• [TASK DIRECTIONS] Below are some entries. Return exactly the lines from the one with "## Mutant 8: position 21" through the final line, leaving out any pictures.

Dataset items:
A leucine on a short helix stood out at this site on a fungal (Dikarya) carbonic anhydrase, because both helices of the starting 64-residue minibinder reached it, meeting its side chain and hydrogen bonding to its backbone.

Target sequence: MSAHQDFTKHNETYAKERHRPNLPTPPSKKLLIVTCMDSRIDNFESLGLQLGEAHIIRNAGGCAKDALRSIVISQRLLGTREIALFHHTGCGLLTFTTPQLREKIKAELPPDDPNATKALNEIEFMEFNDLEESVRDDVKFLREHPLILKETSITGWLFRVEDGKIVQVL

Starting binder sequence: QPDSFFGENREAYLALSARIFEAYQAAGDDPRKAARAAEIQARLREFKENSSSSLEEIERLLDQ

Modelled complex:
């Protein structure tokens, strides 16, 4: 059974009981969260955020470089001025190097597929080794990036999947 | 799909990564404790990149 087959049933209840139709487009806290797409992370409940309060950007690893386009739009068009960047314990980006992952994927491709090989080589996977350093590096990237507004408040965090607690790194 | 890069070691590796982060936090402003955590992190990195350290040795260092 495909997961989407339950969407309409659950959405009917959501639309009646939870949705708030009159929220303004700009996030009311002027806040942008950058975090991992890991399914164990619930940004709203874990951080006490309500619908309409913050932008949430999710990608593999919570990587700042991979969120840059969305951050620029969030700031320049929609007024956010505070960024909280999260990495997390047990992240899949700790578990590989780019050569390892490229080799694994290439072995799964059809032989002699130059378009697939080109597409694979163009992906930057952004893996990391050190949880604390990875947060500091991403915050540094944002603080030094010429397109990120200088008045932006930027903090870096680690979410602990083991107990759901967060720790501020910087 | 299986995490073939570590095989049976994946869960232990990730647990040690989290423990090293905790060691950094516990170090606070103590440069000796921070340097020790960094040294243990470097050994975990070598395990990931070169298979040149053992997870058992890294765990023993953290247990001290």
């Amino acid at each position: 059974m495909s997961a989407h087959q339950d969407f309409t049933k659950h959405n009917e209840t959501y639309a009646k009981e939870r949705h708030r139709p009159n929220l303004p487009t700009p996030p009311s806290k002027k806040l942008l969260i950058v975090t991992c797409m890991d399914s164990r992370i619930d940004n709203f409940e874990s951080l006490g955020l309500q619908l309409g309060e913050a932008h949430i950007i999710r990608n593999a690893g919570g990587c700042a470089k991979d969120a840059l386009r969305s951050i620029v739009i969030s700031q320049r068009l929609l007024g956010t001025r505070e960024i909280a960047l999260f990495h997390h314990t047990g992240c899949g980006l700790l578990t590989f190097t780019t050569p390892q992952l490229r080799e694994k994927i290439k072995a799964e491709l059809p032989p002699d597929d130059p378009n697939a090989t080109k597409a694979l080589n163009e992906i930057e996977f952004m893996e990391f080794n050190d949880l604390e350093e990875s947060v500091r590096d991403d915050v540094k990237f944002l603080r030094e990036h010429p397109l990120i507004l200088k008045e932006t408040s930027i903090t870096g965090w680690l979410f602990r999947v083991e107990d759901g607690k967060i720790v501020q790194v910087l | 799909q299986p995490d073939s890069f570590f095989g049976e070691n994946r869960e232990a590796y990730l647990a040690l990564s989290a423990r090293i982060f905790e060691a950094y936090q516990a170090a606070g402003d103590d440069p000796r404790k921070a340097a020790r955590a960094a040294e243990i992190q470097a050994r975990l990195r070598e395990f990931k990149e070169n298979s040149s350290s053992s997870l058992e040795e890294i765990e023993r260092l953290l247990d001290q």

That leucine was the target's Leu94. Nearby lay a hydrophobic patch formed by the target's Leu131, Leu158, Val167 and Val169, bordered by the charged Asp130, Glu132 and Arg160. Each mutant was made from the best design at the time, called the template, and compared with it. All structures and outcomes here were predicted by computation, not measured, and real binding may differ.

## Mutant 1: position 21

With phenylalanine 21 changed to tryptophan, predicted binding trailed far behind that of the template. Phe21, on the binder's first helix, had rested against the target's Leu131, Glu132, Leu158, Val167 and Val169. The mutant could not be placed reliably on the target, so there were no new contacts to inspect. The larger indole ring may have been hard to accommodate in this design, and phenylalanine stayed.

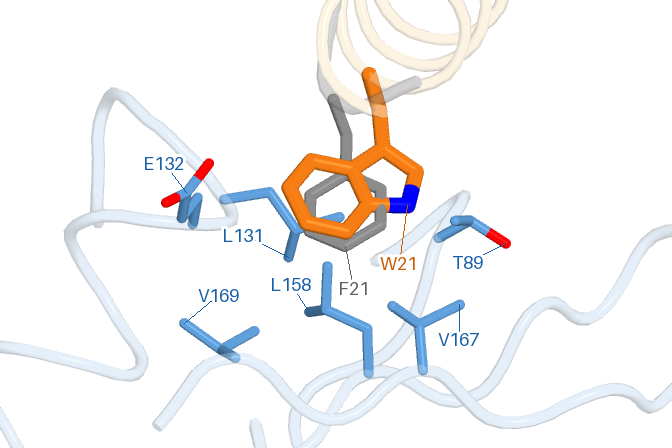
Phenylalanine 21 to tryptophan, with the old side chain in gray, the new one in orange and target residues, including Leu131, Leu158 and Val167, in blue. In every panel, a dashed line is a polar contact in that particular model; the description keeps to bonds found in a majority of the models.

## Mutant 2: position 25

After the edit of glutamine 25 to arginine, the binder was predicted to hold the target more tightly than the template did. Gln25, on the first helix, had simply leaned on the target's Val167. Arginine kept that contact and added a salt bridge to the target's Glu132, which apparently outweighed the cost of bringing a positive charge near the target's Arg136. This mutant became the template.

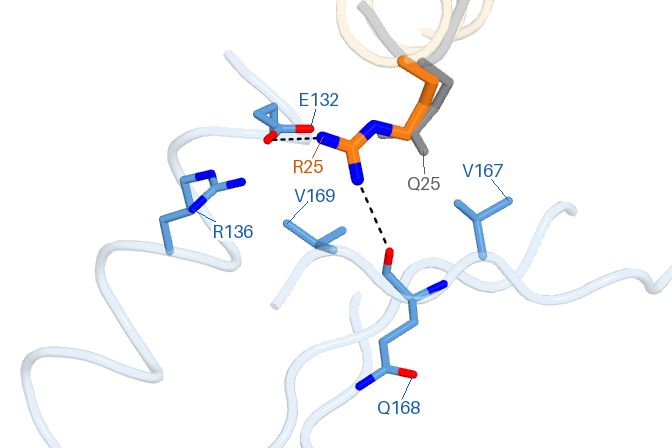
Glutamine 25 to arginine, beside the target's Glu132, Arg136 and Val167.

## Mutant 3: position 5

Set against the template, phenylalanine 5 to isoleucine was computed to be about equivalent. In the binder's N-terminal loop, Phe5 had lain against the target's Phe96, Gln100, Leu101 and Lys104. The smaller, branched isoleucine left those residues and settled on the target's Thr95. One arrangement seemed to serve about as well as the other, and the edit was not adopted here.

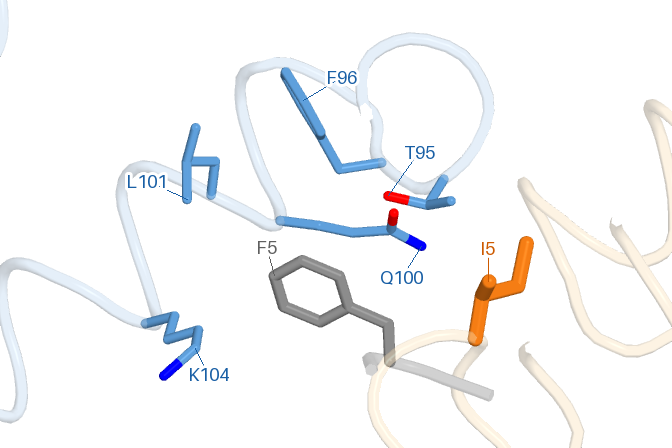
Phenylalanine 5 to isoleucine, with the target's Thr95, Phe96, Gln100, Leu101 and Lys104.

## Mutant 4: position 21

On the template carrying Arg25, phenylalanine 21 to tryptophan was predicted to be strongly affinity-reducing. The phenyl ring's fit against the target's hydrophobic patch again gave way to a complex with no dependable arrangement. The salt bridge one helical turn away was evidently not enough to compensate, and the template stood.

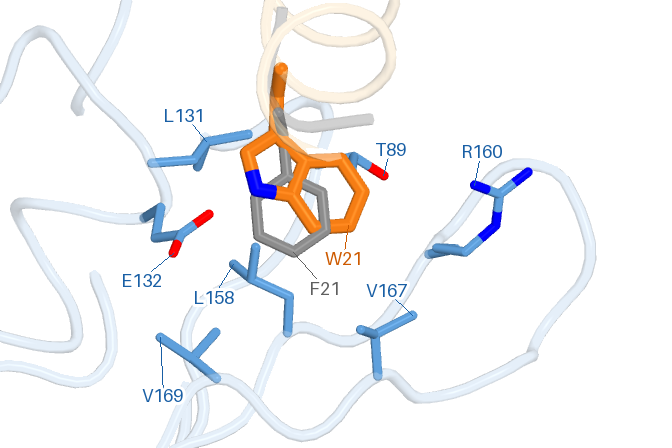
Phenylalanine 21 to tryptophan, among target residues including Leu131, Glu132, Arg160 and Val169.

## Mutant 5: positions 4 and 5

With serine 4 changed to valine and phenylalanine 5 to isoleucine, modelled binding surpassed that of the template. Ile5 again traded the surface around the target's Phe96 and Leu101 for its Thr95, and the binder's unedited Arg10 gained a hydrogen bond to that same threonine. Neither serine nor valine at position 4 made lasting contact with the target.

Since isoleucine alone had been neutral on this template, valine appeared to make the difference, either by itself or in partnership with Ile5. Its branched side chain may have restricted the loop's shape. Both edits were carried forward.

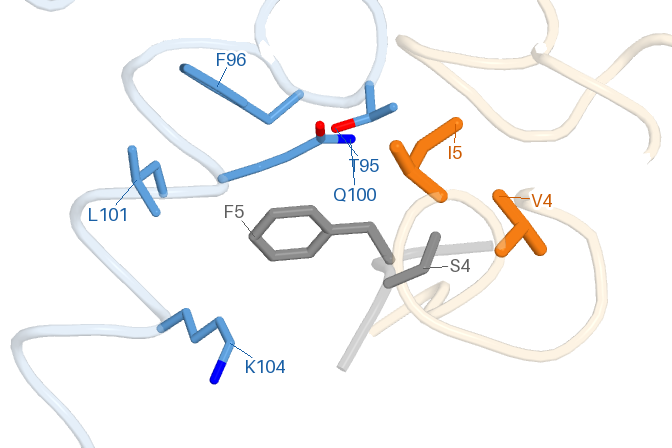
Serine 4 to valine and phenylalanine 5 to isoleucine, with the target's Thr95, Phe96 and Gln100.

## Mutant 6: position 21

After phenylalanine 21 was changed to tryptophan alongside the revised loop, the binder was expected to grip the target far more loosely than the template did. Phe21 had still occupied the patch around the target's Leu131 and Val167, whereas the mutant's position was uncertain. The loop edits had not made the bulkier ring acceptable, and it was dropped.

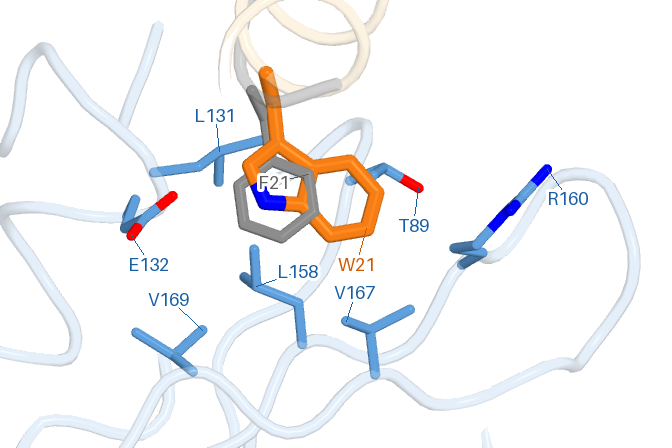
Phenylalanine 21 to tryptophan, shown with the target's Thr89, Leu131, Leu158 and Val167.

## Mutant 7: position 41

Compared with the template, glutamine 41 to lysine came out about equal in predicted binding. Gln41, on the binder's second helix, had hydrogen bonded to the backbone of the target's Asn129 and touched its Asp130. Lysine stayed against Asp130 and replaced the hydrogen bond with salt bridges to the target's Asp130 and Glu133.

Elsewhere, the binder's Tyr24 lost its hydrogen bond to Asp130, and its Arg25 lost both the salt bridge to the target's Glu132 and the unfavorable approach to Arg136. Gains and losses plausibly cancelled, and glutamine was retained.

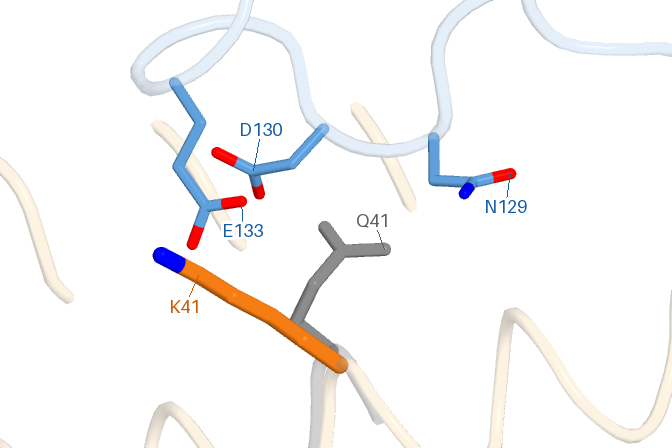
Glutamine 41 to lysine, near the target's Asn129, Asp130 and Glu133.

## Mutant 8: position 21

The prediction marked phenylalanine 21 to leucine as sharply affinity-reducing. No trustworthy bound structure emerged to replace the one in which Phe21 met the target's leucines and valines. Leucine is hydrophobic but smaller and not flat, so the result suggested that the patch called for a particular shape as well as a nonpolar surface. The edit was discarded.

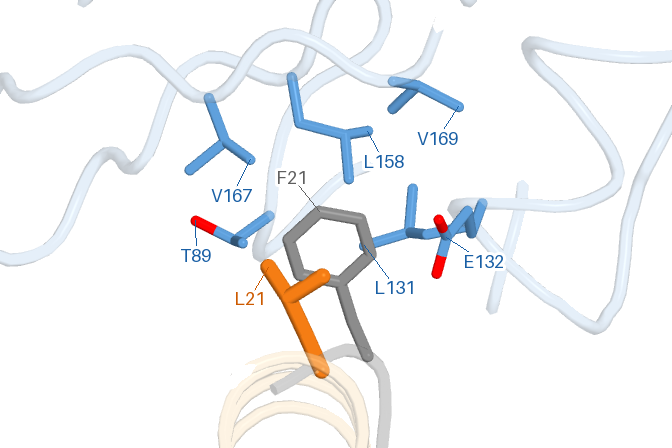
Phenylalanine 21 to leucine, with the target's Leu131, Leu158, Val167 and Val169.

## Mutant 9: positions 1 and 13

• [FINAL ANSWER]
## Mutant 8: position 21

The prediction marked phenylalanine 21 to leucine as sharply affinity-reducing. No trustworthy bound structure emerged to replace the one in which Phe21 met the target's leucines and valines. Leucine is hydrophobic but smaller and not flat, so the result suggested that the patch called for a particular shape as well as a nonpolar surface. The edit was discarded.

Phenylalanine 21 to leucine, with the target's Leu131, Leu158, Val167 and Val169.

## Mutant 9: positions 1 and 13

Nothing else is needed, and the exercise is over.